(Stored dataset items)
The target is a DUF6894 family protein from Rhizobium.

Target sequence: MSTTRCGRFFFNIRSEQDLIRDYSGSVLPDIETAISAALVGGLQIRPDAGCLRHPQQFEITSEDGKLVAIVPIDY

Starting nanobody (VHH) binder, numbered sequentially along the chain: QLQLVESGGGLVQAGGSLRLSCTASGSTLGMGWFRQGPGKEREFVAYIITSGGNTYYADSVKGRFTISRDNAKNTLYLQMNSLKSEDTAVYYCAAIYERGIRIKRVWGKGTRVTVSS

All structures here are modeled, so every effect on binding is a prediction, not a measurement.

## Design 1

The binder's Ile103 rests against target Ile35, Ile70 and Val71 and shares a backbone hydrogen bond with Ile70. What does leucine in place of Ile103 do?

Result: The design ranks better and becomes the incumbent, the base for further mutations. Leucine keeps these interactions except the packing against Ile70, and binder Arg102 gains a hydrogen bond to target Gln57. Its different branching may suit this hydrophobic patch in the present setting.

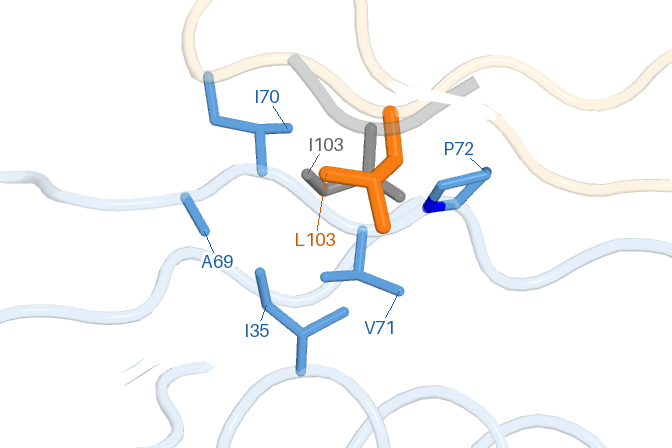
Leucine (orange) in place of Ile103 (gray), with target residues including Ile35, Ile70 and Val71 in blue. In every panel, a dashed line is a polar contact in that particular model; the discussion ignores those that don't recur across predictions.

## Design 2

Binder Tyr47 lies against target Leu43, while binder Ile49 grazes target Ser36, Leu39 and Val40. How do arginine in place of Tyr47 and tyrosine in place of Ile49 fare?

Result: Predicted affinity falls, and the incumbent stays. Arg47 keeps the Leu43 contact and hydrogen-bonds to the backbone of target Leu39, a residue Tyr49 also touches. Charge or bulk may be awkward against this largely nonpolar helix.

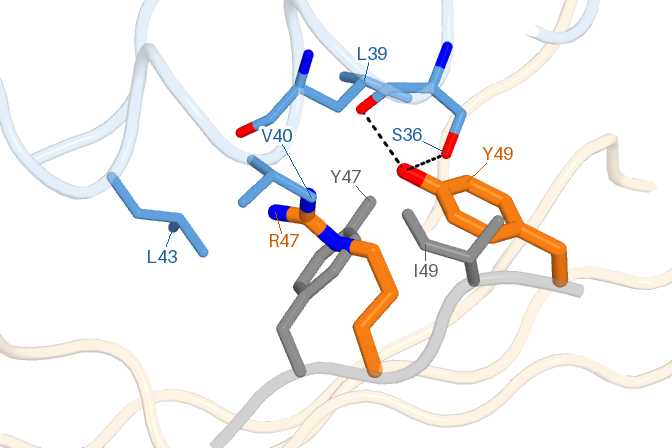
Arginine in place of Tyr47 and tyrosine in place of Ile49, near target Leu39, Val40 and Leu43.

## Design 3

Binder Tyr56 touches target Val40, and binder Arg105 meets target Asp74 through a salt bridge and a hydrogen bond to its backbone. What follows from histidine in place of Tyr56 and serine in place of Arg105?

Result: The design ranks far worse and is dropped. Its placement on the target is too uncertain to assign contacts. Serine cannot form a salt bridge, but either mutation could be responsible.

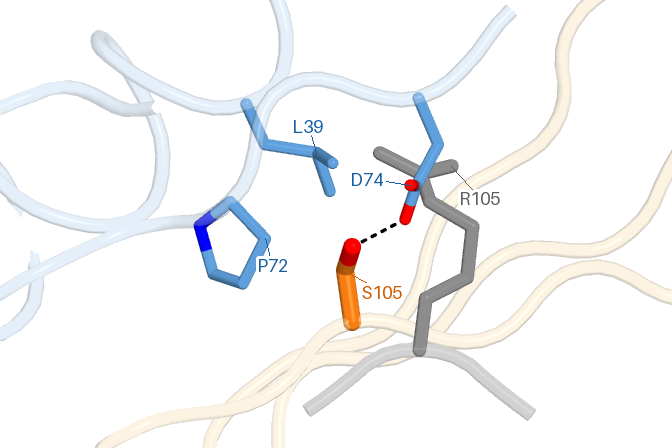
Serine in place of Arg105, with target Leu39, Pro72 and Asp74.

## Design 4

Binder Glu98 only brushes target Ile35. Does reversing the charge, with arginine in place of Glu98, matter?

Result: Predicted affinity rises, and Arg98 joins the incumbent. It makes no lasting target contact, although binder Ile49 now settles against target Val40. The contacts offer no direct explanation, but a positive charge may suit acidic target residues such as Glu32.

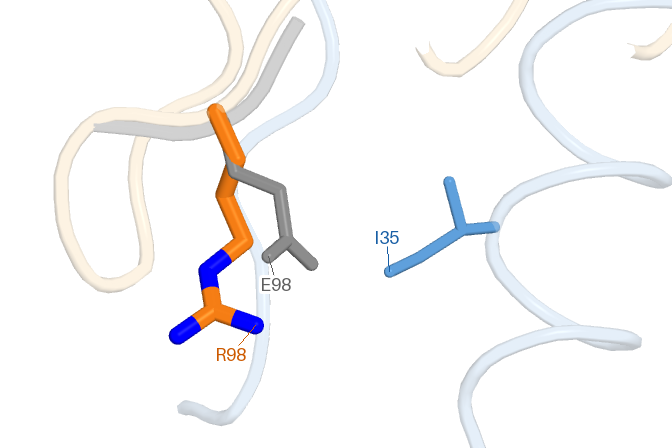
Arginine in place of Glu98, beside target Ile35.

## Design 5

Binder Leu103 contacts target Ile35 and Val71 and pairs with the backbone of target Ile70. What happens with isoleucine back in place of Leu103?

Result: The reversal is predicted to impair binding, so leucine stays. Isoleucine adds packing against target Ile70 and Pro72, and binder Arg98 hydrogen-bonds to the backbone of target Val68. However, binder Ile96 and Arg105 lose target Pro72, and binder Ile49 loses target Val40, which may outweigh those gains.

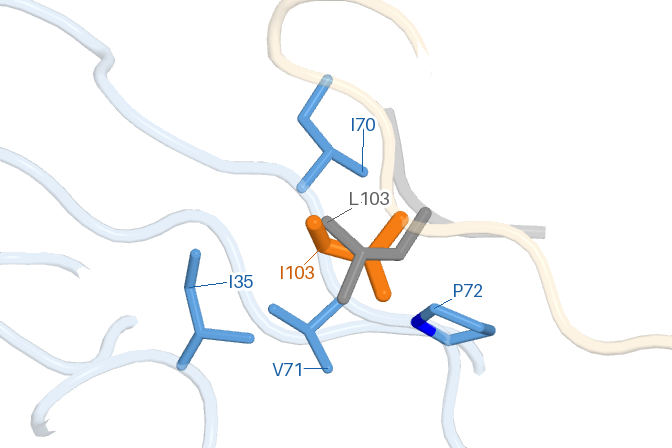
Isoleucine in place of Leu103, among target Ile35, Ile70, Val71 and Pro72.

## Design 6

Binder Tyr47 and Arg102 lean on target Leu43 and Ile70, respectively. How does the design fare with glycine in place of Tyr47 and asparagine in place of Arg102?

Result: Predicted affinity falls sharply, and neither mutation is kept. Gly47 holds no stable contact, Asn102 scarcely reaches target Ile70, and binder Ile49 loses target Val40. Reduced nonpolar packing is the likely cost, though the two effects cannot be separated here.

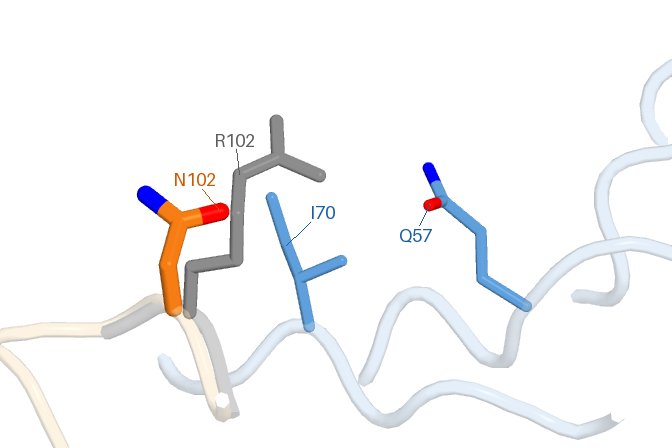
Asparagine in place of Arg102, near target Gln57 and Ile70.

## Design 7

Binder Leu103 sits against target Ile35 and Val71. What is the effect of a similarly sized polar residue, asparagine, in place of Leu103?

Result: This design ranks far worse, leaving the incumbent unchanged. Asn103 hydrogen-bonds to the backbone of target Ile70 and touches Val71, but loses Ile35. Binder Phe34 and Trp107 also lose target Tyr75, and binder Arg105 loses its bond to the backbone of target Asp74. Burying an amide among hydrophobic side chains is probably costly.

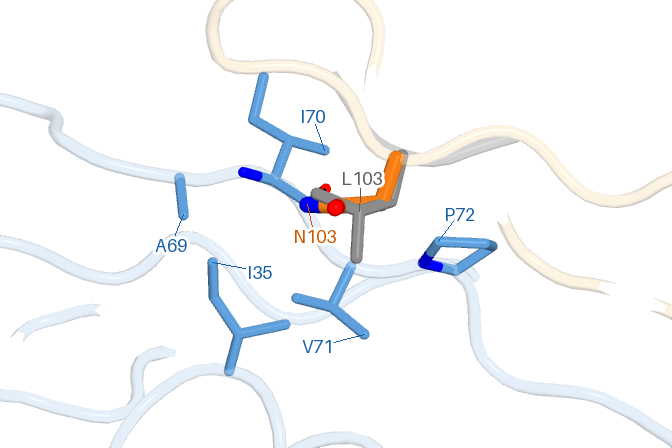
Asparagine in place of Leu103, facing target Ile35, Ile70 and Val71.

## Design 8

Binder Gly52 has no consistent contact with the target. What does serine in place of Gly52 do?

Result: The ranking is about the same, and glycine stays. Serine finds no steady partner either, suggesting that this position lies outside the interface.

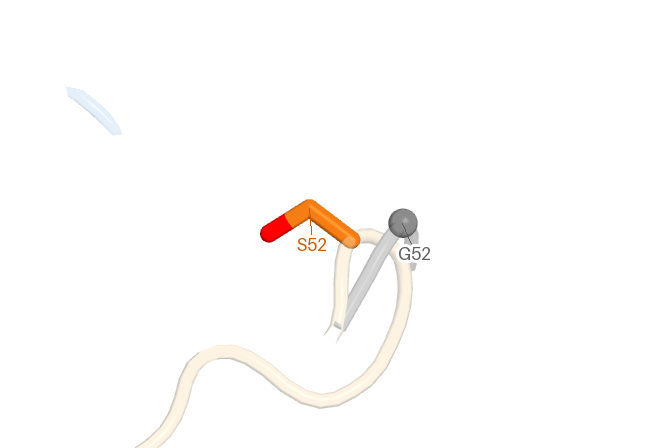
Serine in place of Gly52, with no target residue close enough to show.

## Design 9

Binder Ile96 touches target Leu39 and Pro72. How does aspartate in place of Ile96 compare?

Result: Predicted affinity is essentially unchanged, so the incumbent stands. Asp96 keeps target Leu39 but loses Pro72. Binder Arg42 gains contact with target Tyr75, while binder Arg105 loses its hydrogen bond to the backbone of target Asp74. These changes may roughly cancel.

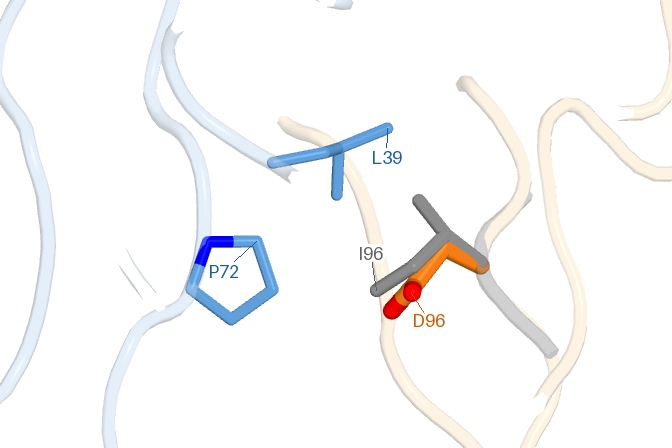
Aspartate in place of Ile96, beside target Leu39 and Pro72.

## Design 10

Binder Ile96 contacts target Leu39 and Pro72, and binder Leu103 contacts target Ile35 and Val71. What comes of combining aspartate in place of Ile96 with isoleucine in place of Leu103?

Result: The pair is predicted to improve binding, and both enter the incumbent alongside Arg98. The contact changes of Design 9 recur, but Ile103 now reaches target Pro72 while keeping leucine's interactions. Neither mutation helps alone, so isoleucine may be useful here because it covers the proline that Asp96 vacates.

▶ [Task brief]:
Using the data above, retype exactly and only the lines from the one containing "Result: The design ranks far" up to and including the one containing "Binder Leu103 sits", with no pictures carried over.

▶ [Solution for this problem]:
Result: The design ranks far worse and is dropped. Its placement on the target is too uncertain to assign contacts. Serine cannot form a salt bridge, but either mutation could be responsible.

Serine in place of Arg105, with target Leu39, Pro72 and Asp74.

## Design 4

Binder Glu98 only brushes target Ile35. Does reversing the charge, with arginine in place of Glu98, matter?

Result: Predicted affinity rises, and Arg98 joins the incumbent. It makes no lasting target contact, although binder Ile49 now settles against target Val40. The contacts offer no direct explanation, but a positive charge may suit acidic target residues such as Glu32.

Arginine in place of Glu98, beside target Ile35.

## Design 5

Binder Leu103 contacts target Ile35 and Val71 and pairs with the backbone of target Ile70. What happens with isoleucine back in place of Leu103?

Result: The reversal is predicted to impair binding, so leucine stays. Isoleucine adds packing against target Ile70 and Pro72, and binder Arg98 hydrogen-bonds to the backbone of target Val68. However, binder Ile96 and Arg105 lose target Pro72, and binder Ile49 loses target Val40, which may outweigh those gains.

Isoleucine in place of Leu103, among target Ile35, Ile70, Val71 and Pro72.

## Design 6

Binder Tyr47 and Arg102 lean on target Leu43 and Ile70, respectively. How does the design fare with glycine in place of Tyr47 and asparagine in place of Arg102?

Result: Predicted affinity falls sharply, and neither mutation is kept. Gly47 holds no stable contact, Asn102 scarcely reaches target Ile70, and binder Ile49 loses target Val40. Reduced nonpolar packing is the likely cost, though the two effects cannot be separated here.

Asparagine in place of Arg102, near target Gln57 and Ile70.

## Design 7

Binder Leu103 sits against target Ile35 and Val71. What is the effect of a similarly sized polar residue, asparagine, in place of Leu103?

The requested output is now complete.